Researchers are the persons who are responsible for the scientific research and is responsible for all the background clinical trials that resulted in the development of the drug.

Cipla

References

Dailymed."ENABLEX (DARIFENACIN) TABLET, EXTENDED RELEASE [WARNER CHILCOTT (US), LLC]". https://dailymed.nlm.nih.gov/dailym... (accessed August 28, 2018).
"Darifenacin". https://pubchem.ncbi.nlm.nih.gov/co... (accessed August 28, 2018).
"Darifenacin". http://www.drugbank.ca/drugs/DB0049... (accessed August 28, 2018).

Frequently asked Questions

Can i drive or operate heavy machine after consuming Vesigard?

Depending on the reaction of the Vesigard after taken, if you are feeling dizziness, drowsiness or any weakness as a reaction on your body, Then consider Vesigard not safe to drive or operate heavy machine after consumption. Meaning that, do not drive or operate heavy duty machines after taking the capsule if the capsule has a strange reaction on your body like dizziness, drowsiness. As prescribed by a pharmacist, it is dangerous to take alcohol while taking medicines as it exposed patients to drowsiness and health risk. Please take note of such effect most especially when taking Primosa capsule. It's advisable to consult your doctor on time for a proper recommendation and medical consultations.

Is Vesigard addictive or habit forming?

Medicines are not designed with the mind of creating an addiction or abuse on the health of the users. Addictive Medicine is categorically called Controlled substances by the government. For instance, Schedule H or X in India and schedule II-V in the US are controlled substances.

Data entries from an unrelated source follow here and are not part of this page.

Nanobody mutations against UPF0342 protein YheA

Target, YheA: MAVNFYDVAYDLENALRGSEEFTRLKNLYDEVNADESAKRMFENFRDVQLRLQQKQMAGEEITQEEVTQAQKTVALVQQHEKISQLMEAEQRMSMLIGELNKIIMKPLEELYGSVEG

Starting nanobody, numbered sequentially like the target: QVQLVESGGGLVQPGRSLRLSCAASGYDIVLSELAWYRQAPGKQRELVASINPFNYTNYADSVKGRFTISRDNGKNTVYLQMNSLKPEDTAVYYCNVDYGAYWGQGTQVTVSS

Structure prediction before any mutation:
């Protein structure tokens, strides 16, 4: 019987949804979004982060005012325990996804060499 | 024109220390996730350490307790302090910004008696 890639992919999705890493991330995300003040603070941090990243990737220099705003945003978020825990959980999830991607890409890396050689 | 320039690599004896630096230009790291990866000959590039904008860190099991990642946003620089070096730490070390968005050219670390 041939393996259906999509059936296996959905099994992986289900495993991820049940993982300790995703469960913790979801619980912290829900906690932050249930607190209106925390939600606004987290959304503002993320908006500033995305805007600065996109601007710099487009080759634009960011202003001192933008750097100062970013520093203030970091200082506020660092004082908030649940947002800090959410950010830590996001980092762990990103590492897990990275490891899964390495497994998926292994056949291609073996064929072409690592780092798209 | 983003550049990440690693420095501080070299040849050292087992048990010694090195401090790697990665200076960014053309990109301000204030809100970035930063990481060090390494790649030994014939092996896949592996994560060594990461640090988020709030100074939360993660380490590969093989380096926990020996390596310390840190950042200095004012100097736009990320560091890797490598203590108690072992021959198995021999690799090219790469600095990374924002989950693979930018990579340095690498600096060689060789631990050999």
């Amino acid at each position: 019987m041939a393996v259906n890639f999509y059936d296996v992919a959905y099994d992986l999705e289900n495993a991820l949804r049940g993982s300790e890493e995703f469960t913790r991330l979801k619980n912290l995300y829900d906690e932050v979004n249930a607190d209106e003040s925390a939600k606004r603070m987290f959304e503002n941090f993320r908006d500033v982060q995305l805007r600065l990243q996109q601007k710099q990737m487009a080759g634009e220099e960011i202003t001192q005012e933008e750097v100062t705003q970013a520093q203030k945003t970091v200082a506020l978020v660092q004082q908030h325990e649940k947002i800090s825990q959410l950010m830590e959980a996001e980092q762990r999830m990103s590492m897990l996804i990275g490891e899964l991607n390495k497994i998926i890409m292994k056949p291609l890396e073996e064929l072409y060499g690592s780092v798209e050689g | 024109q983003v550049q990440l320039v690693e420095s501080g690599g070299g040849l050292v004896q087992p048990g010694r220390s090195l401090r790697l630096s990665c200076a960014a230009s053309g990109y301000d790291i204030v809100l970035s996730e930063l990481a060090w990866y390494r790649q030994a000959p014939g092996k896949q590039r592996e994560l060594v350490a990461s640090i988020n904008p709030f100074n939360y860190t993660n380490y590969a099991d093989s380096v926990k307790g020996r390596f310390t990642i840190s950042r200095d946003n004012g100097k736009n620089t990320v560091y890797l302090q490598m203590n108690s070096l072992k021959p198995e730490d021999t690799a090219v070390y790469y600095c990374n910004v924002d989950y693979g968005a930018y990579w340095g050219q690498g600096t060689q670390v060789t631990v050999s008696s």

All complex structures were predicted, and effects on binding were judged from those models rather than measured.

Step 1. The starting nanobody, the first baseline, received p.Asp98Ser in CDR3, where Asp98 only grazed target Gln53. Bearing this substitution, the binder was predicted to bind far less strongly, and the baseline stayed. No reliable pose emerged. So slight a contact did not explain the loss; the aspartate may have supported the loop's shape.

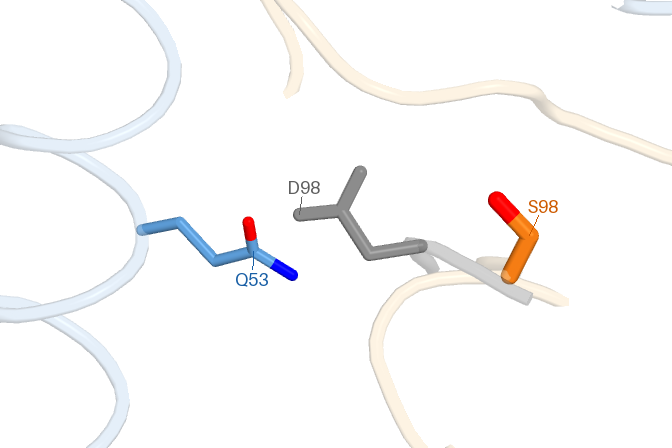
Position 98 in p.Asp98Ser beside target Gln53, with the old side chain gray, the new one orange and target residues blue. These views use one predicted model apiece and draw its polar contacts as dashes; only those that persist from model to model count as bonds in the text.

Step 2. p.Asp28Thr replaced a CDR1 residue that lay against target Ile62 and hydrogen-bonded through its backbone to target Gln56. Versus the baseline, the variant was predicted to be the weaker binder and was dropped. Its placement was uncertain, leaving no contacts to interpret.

Please consult the medicine instruction manual on how to use and ensure it is not a controlled substance.In conclusion, self medication is a killer to your health. Consult your doctor for a proper prescription, recommendation, and guidiance.

Review

sdrugs.com conducted a study on Vesigard, and the result of the survey is set out below. It is noteworthy that the product of the survey is based on the perception and impressions of the visitors of the website as well as the views of Vesigard consumers. We, as a result of this, advice that you do not base your therapeutic or medical decisions on this result, but rather consult your certified medical experts for their recommendations.